Lodestar UM study, Econocurious, finds Indians the most optimistic

By afaqs! news bureau , afaqs!, New Delhi | In Media | February 23, 2010
The Econocurious study tracks consumers' attitudinal and behavioural response to changing economic conditions across the nine key economies -- India, China, Brazil, Russia (the BRIC countries) and the USA, Great Britain, Spain, Germany and Australia

The latest study by Lodestar UM, titled Econocurious, has some good news for Indians -- it hails their optimistic attitude towards the global economic situation.

Econocurious is a study on the latest economic mindset, purchase intentions and future outlook. It tracks consumers' attitudinal and behavioural response to changing economic conditions across nine economies: India, China, Brazil and Russia (the BRIC countries), and the USA, Britain, Spain, Germany and Australia.

The findings of the study reveal that 69 per cent of Indian consumers are sure that the global economic situation would improve in the next six months. Contrast this with the global mood, where only 32 per cent of population feels upbeat about the future. Globally, in economies including the USA, Germany and Spain, consumers believe that economic growth would remain at the same level, or even grow worse in the next six months.

The study underlines that the BRIC trio of Brazil, India and China, along with Spain, are hopeful of not just maintaining, but even improving their standard of living; in comparison to countries hit by recession, such as the USA and Britain.

According to Anamika Mehta, chief operating officer, Lodestar Universal, the economic outlook for the countries covered as part of the study is also reflected in their future intentions. She says, "Investment in big-ticket purchases is seeing continued recovery, despite consumers' 'wait-and-see' mindset. Amongst the developed economies, the only real investment is around vacations; while in the BRIC countries, people plan to buy cars, remodel their homes as well as invest in the stock markets, apart from spending on holidays."

When it comes to India, the study reveals that Indians would rely on expert opinions or share information with friends for making purchase-related decisions.

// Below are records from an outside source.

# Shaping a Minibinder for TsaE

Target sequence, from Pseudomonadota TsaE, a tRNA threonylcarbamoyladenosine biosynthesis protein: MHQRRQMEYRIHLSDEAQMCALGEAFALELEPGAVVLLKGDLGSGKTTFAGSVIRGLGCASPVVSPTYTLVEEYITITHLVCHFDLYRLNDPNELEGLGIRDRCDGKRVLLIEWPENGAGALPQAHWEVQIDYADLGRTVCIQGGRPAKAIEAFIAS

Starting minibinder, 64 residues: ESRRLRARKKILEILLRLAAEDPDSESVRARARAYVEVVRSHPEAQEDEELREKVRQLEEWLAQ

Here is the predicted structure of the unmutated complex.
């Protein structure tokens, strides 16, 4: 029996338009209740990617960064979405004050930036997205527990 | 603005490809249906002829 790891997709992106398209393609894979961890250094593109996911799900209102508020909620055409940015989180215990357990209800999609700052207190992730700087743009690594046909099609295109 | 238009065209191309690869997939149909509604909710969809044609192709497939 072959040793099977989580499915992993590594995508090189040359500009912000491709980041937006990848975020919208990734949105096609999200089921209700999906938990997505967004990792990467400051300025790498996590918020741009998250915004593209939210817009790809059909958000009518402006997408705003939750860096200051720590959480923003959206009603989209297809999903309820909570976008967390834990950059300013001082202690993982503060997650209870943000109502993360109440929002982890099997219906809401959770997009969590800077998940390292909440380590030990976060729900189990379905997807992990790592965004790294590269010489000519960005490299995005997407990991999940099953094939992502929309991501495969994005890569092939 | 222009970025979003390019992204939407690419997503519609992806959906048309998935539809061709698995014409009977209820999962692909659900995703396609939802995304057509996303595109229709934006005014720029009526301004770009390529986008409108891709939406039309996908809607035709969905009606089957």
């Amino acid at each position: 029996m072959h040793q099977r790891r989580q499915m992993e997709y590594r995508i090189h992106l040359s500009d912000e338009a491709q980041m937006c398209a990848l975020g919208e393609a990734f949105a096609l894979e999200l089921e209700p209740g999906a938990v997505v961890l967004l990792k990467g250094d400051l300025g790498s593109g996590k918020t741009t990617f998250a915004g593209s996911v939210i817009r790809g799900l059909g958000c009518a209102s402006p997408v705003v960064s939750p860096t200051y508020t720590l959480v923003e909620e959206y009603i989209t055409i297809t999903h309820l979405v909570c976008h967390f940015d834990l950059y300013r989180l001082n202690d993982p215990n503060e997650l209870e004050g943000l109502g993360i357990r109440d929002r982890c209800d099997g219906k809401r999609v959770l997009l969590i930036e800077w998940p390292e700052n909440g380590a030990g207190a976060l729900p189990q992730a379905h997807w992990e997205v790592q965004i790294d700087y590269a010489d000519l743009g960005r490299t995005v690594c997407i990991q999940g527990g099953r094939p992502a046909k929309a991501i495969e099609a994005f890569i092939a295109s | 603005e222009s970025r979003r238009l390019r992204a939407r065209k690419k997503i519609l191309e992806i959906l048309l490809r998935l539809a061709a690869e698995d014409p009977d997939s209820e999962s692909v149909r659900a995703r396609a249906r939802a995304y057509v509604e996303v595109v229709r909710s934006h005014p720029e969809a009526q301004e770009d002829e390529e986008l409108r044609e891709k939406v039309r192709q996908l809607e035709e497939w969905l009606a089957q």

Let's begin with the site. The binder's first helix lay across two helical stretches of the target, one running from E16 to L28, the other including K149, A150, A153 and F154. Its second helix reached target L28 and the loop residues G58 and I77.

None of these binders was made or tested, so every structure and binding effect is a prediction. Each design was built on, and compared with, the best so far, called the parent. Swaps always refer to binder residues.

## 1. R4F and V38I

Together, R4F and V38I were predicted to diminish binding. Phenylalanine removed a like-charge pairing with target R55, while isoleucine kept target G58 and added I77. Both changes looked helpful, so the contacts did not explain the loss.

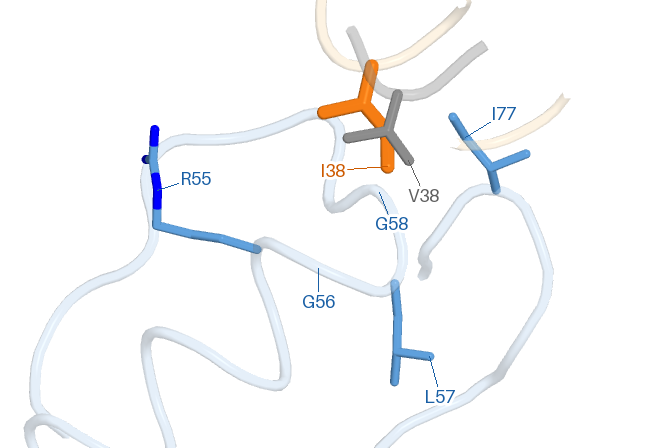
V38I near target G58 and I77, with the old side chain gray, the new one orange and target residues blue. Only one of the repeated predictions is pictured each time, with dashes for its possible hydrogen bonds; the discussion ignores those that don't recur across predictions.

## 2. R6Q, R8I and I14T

On the other hand, the Chinese would be driven via online, following brands on social networks for offers.

Others, such as Germans, are expected to spend more on groceries, drinks and fragrances; in the USA, on the other hand, the population, in an effort to get more value for their purchases, would eye bulk purchases or go for second-hand products. And Britain has exhibited a preference for barter communities or special deals.

The good deals bagged by people are undoubtedly driving a positive feel about purchases in countries such as the USA (59 per cent), Britain (61 per cent) and Australia (55 per cent). In comparison, the BRIC populace has shown signs of happiness and satisfaction while making purchases that are planned and useful in their daily lives.

Interestingly, when it comes to reducing spends on media and entertainment, the maximum cutbacks, globally, would be on going to movies and DVD purchases. The study reveals that the USA and Germany will witness lesser spending on magazines; whereas people in Britain will spend less on newspapers. Brazilians, Russians and Chinese will cut back on cable expenses. And India and Spain will witness reduced internet expenditure.

The preferred choice to spend money on is different across countries. The majority's preferred expenditure is on going on a holiday, followed by the ability to buy gifts for close family, such as spouse or children. The Chinese and the Spanish have expressed a preference for splurging on automobiles; while Brazilians like spending on electronics.

According to the study, at 66 per cent, India leads the list of countries making maximum savings in the coming few months; as compared to the global average for other countries, which stands at 39 per cent.

Econocurious' findings point out that one phenomenon common to all nine economies surveyed is the fact that young consumers, in the age-group of 18-34 years, are the most unwilling group to compromise on their lifestyle, even in times of economic downturn.